Exercise brief: Using the listing below, report each line holding the string "domain".

== == ==

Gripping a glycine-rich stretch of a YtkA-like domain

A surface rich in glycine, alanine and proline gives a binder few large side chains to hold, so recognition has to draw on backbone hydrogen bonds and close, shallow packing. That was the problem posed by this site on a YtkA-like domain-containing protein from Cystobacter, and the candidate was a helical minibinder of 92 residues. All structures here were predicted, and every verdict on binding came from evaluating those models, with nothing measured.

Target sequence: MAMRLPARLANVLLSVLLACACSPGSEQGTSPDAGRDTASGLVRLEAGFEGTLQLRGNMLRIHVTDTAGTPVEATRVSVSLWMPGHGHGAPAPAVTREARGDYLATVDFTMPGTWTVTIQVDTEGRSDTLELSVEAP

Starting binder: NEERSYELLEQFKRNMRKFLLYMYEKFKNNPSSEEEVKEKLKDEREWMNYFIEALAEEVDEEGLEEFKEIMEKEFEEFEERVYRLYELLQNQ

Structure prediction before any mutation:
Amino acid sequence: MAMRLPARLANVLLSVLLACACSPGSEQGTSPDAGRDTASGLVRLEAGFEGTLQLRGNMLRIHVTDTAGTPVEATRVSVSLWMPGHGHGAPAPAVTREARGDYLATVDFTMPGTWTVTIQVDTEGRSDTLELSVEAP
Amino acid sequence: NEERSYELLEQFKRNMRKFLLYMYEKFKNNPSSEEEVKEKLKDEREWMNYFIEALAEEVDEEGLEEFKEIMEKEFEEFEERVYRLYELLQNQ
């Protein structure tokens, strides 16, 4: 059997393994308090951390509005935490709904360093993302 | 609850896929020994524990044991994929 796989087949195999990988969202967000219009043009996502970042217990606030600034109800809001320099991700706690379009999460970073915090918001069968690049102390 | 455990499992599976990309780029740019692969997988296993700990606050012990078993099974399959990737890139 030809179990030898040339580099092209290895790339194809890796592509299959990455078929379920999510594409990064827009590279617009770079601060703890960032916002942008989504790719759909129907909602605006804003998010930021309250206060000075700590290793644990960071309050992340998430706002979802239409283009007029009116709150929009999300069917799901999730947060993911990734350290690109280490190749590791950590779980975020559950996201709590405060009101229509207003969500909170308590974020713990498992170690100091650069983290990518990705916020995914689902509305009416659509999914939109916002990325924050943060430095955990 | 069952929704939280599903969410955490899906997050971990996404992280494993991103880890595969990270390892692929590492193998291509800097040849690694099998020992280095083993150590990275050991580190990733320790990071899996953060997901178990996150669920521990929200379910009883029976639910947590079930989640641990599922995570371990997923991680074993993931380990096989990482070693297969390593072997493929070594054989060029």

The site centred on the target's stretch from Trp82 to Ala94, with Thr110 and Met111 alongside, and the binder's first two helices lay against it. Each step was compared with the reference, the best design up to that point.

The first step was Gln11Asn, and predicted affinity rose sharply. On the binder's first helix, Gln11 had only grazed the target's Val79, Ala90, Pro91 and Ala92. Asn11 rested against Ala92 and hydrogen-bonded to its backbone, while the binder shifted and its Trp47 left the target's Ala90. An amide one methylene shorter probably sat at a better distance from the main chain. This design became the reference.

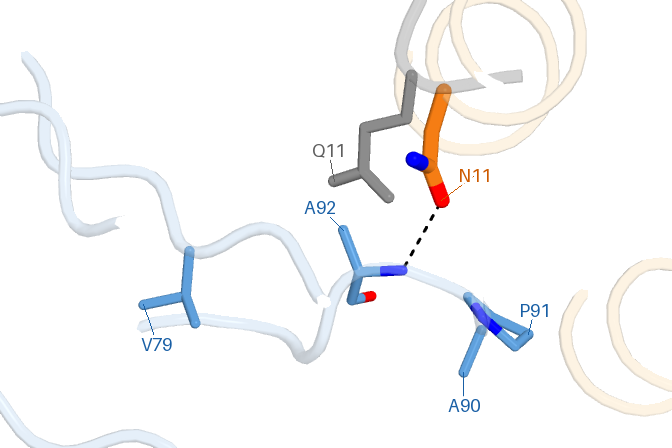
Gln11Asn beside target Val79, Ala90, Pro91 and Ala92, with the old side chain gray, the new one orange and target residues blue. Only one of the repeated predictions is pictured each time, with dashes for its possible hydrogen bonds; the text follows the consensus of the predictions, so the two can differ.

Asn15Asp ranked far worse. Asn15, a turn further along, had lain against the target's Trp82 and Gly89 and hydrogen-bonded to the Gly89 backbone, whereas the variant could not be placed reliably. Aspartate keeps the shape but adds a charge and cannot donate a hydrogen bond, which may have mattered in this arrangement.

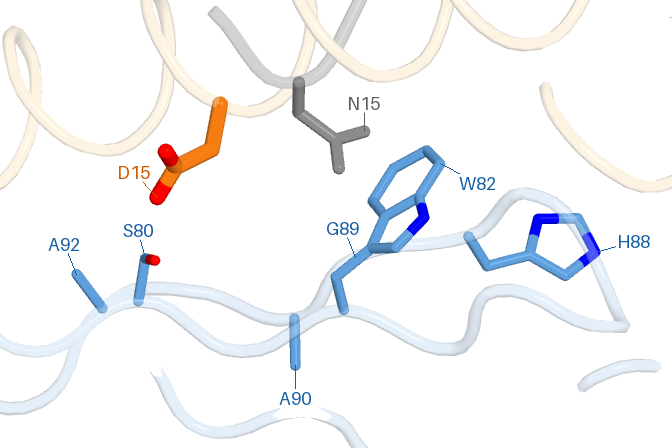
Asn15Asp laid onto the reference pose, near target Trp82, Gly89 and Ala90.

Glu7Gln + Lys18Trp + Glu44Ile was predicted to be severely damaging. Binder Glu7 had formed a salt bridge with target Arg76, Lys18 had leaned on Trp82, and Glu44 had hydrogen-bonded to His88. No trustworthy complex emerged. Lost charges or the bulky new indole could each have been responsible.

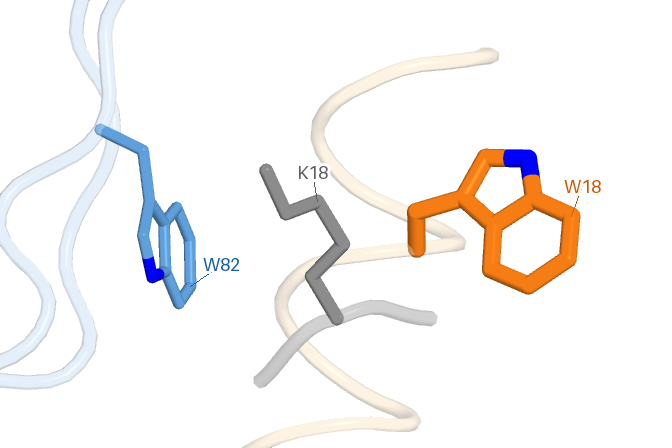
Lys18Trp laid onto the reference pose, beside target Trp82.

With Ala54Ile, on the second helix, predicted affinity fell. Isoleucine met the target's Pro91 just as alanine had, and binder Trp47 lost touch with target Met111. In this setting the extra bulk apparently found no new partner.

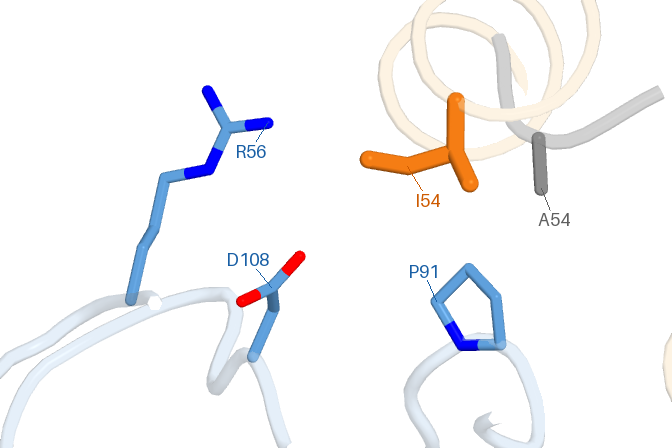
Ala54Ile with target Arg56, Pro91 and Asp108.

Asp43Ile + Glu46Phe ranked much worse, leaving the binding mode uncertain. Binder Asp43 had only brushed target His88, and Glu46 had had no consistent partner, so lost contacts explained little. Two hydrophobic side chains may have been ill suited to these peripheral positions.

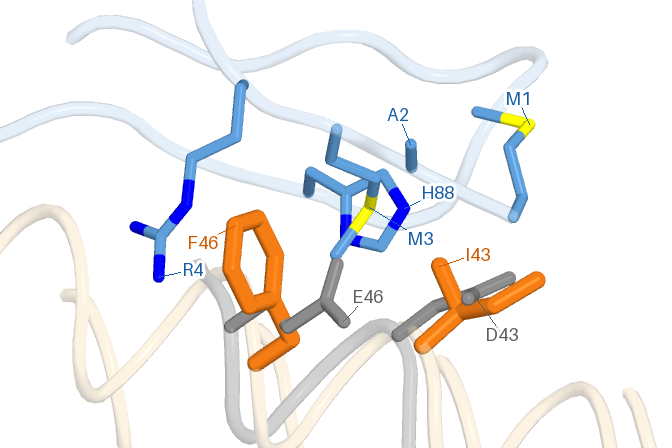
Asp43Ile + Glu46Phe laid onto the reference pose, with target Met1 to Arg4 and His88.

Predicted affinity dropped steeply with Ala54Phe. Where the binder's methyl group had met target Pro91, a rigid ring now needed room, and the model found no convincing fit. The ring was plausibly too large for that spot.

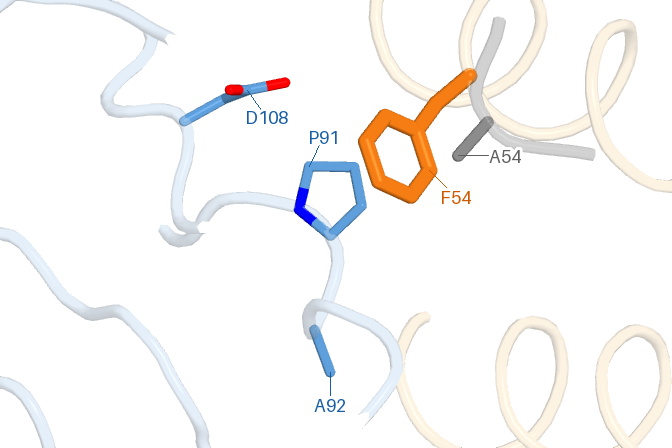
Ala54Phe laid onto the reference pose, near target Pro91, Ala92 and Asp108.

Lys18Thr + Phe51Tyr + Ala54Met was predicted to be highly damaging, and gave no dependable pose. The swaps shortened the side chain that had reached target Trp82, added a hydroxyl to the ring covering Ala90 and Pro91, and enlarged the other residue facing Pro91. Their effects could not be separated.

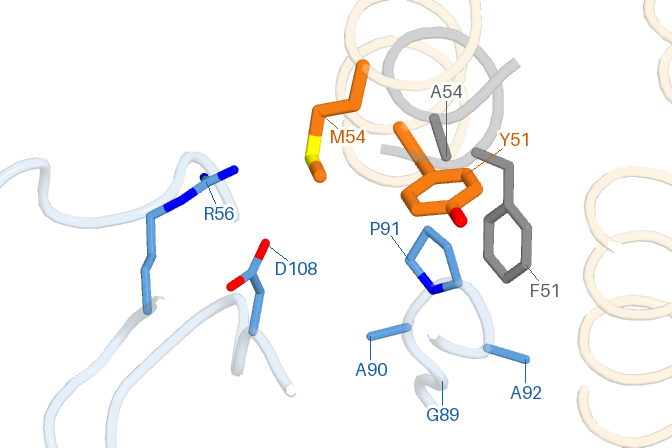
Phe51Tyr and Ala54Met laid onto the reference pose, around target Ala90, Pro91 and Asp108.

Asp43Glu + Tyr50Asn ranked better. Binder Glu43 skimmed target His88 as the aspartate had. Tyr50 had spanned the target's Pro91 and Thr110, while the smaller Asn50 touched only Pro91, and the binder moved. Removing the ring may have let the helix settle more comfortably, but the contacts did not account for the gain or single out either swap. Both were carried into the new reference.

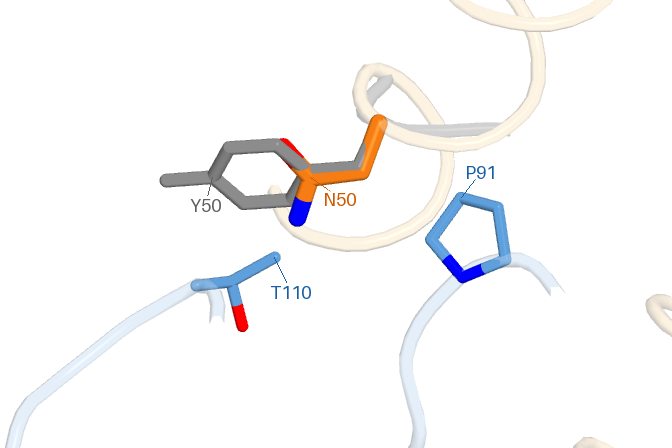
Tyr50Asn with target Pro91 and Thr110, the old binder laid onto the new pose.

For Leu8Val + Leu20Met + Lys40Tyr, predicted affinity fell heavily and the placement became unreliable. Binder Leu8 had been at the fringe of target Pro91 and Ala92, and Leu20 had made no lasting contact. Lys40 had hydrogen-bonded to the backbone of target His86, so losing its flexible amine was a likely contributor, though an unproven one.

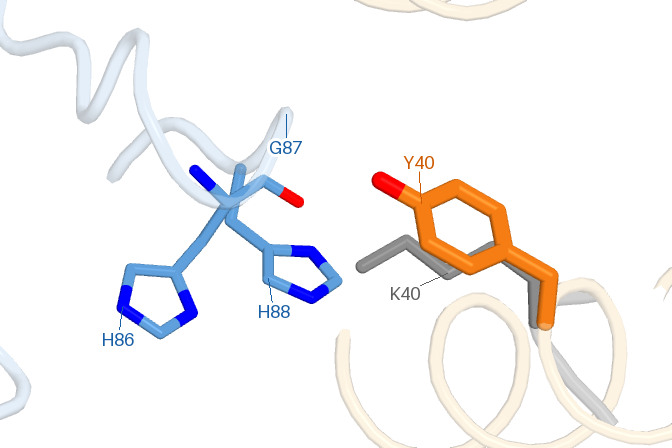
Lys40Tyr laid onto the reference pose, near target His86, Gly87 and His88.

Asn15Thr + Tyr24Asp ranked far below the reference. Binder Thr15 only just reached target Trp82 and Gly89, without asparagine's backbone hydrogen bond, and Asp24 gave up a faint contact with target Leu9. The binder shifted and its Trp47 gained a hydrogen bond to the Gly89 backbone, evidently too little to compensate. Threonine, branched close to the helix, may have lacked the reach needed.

== == ==

Task solution:
Gripping a glycine-rich stretch of a YtkA-like domain
A surface rich in glycine, alanine and proline gives a binder few large side chains to hold, so recognition has to draw on backbone hydrogen bonds and close, shallow packing. That was the problem posed by this site on a YtkA-like domain-containing protein from Cystobacter, and the candidate was a helical minibinder of 92 residues. All structures here were predicted, and every verdict on binding came from evaluating those models, with nothing measured.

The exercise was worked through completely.